Mulai non bintang hingga bintang
5. Harga yang ditawarkan, mulai harga Rp 4,7 miliar juta rupiah hingga termahal
Rp 60 triliun. Terpampang 1943 hotel dijual hingga hari ini. (sila dilihat
dalam rujukan).
Jualan hotel bak cendawan selepas
musim hujan. Daerah Bali adalah wilayah terbanyak. Tingginya biaya operasional
hotel, itulah penyebab hotel megap-megap, bak ikan bernafas di darat.
Selain tingginya biaya
operasional, pembayaran kredit kepada bank semakin menumpuk karena gagal bayar.
Inilah alasan mendasar.
Adakah investor tertarik membeli
di tengah situasi demikian?
“Ada saja peminatnya, meski hanya
segelintir!” mata jack melotot, meyakinkanku.
“Investor mungkin berharap
sebagai investasi di tahun-tahun mendatang,” tambahnya lagi.
Masa penantian itu memerlukan
kesabaran ekstra. Menunggu secercah sinar, seakan bayangan hanya melambai-lambai
di pelupuk mata.
Menjual hotel adalah penyelesaian di jalan buntu. Namun ada langkah pencegahan yang patut dipertimbangkan sebelum tutup permanen.
Pertama, Tetap beroperasi dengan pengurangan karyawan dan penghematan
di berbagai pos.
Model pengurangan karyawan, walau
pedih mesti dilakukan. Biasanya yang tergerus, karyawan yang masa kontraknya tidak
akan diperpanjang.
Karyawan hotel dan manajemen bekerja
sama, saling menyemangati. Jangan putus asa! Jika tawar hati disaat sukar,
keadaan akan semakin terpuruk.
Kedua, Operasional hotel tetap berlangsung hindari pemutusan
hubungan kerja (PHK).
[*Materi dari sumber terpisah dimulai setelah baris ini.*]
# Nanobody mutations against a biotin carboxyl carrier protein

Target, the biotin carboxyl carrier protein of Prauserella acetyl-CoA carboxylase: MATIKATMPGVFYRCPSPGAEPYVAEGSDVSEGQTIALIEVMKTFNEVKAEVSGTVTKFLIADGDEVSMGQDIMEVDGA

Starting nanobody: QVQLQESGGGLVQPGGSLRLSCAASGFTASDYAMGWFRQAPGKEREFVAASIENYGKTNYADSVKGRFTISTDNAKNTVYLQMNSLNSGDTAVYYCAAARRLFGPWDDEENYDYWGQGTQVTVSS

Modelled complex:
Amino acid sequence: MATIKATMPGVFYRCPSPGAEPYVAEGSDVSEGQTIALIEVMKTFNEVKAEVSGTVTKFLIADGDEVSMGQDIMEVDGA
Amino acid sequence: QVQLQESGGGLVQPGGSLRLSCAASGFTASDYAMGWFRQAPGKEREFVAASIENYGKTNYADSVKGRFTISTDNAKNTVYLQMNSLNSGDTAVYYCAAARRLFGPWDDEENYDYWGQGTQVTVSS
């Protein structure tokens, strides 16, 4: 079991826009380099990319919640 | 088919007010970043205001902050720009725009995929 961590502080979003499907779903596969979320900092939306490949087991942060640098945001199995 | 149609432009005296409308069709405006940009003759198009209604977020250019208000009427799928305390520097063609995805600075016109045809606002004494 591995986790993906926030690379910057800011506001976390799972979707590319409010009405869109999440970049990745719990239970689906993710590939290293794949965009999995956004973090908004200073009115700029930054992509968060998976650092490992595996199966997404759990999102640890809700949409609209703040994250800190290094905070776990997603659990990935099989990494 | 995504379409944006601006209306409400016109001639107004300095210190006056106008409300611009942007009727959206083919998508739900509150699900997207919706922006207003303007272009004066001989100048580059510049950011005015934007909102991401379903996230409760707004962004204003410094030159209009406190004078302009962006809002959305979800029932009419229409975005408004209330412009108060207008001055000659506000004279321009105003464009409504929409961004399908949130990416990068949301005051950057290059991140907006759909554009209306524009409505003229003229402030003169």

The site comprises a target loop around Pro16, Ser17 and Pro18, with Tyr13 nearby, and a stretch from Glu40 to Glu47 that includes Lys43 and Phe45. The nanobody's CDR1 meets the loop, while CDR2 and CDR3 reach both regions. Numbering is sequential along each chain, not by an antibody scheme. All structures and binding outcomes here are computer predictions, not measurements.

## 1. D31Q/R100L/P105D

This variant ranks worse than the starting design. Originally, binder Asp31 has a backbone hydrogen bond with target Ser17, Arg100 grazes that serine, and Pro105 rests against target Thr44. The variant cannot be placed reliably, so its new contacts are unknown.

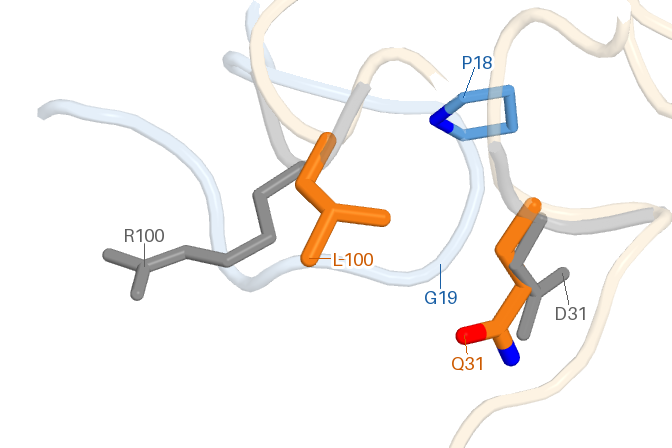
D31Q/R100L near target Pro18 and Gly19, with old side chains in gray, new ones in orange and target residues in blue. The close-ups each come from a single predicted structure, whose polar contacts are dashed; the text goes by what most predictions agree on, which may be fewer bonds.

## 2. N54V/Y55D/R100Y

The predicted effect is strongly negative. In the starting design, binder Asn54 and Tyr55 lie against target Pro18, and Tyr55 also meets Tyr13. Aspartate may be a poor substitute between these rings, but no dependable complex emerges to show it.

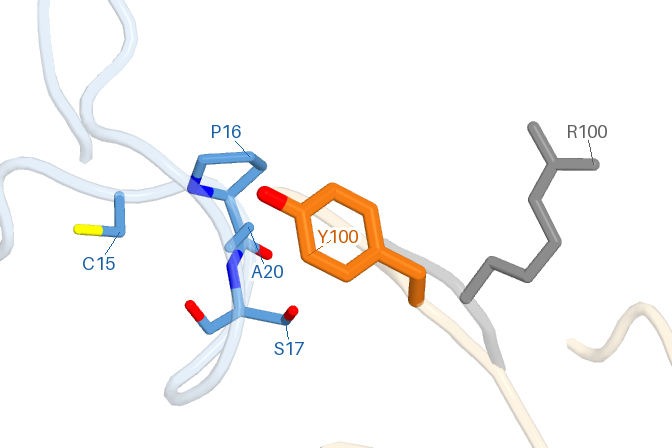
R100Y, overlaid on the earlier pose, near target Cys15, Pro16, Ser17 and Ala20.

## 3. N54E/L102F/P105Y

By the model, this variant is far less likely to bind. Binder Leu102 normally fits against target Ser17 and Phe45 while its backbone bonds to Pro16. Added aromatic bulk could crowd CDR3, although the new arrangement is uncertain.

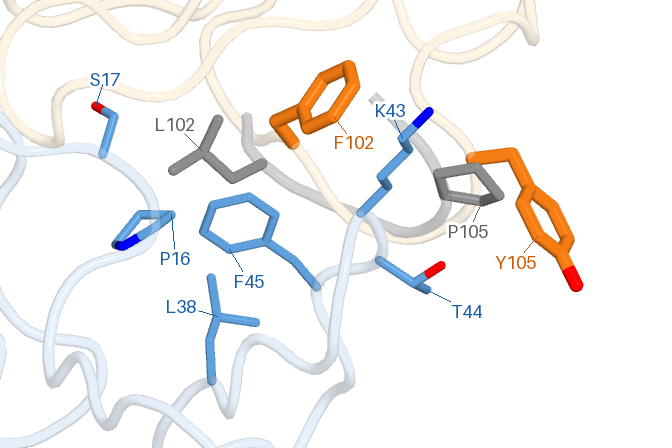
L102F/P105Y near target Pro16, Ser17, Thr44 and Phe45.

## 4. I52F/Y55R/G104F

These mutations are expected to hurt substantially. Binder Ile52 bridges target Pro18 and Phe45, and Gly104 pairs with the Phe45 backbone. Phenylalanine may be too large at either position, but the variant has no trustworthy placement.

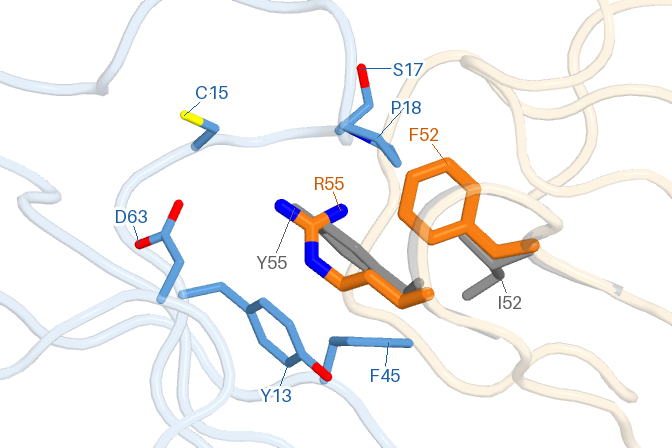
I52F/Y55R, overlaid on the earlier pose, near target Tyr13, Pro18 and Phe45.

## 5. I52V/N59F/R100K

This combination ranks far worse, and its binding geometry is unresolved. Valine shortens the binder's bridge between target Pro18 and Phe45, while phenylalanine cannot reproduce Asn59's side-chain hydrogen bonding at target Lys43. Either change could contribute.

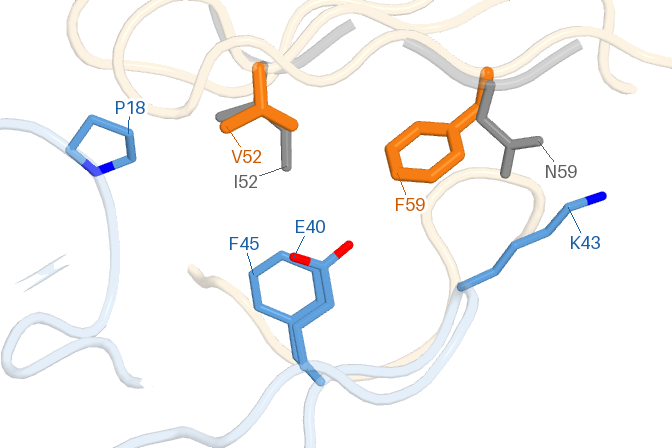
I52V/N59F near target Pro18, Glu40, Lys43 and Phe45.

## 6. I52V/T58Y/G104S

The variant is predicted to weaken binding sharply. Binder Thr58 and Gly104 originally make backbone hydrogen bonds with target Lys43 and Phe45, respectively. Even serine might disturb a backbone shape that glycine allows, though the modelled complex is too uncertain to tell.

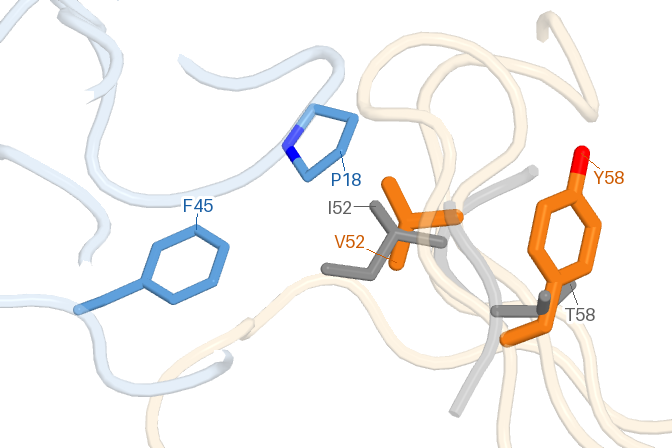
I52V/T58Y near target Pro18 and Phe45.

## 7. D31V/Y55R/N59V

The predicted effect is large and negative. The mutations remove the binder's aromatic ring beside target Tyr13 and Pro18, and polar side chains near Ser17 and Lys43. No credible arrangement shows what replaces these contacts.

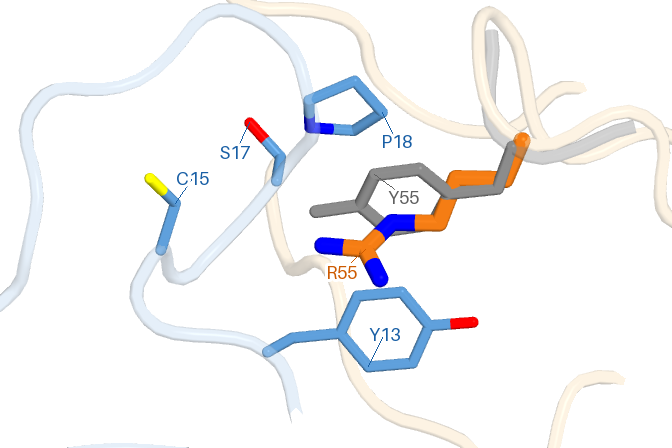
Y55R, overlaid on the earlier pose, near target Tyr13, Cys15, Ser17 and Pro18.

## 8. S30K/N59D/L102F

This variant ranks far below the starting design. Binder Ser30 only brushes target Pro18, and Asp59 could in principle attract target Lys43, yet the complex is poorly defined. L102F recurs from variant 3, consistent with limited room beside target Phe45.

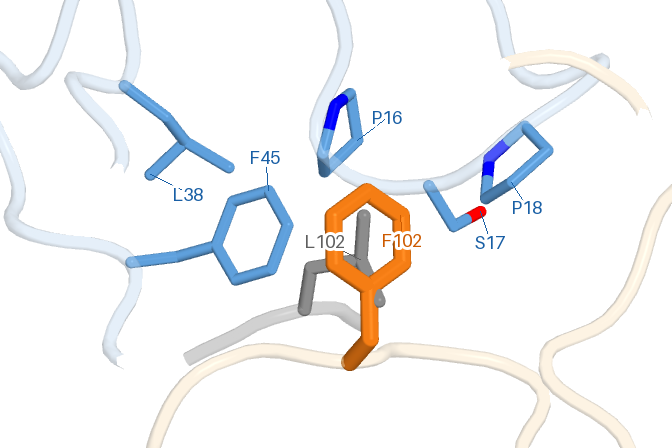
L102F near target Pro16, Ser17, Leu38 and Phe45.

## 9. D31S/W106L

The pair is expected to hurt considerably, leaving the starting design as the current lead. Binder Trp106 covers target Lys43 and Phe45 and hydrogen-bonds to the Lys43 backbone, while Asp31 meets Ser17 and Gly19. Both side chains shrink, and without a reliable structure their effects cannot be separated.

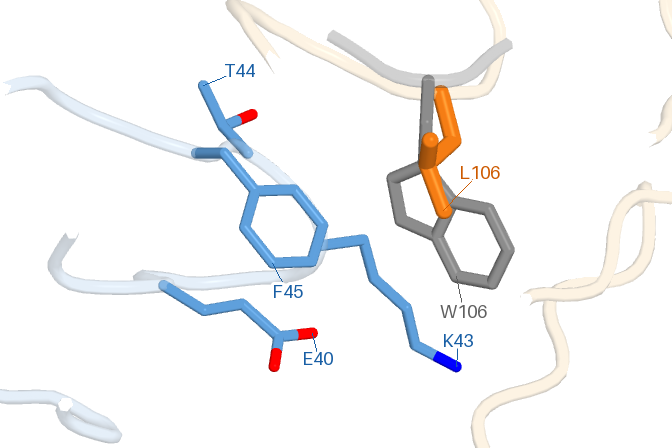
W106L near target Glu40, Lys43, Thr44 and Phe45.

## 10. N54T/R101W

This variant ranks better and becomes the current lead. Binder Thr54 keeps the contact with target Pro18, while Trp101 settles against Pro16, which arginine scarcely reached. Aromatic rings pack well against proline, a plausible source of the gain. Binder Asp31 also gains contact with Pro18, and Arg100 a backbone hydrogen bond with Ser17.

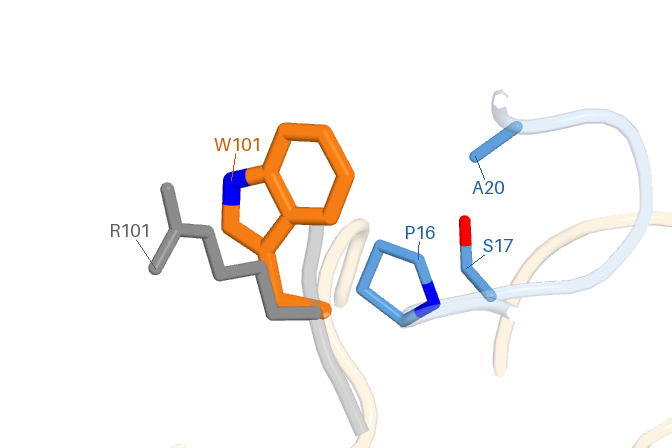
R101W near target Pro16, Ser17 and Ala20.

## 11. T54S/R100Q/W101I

Seluruh karyawan tetap aktif bekerja, menerima keadaan,
berusaha bertahan.
Yang berat sama dipikul, yang
ringan sama dijinjing. Pemilik, manajemen dan karyawan kompak dalam menghadapi
masalah.
Di Jakarta terdapat beberapa hotel dalam daftar tempat isolasi mandiri. Usaha mereka patut diapresiasi, tetap eksis di tengah kondisi yang beresiko.
Ketiga, manajemen mendapat alternatif penghasilan dari berbagai sumber.
Manajemen memberi gairah dan
spirit kepada karyawan untuk bercocok tanam di lahan luas. Hasilnya guna kesejahteraan
karyawan maupun dijual di pasar.
Kebun itu menghasilkan terong,
cabe merah, tomat, bawang merah, daun singkong, pisang, dsb.
Di Yogyakarta, pemilik hotel
membuka pesanan bakmi. Karyawan dikerahkan dalam proses delivery service.
Yang bertahan akan tampil sebagai
pemenang. Slogan klasik, melahirkan pemenang.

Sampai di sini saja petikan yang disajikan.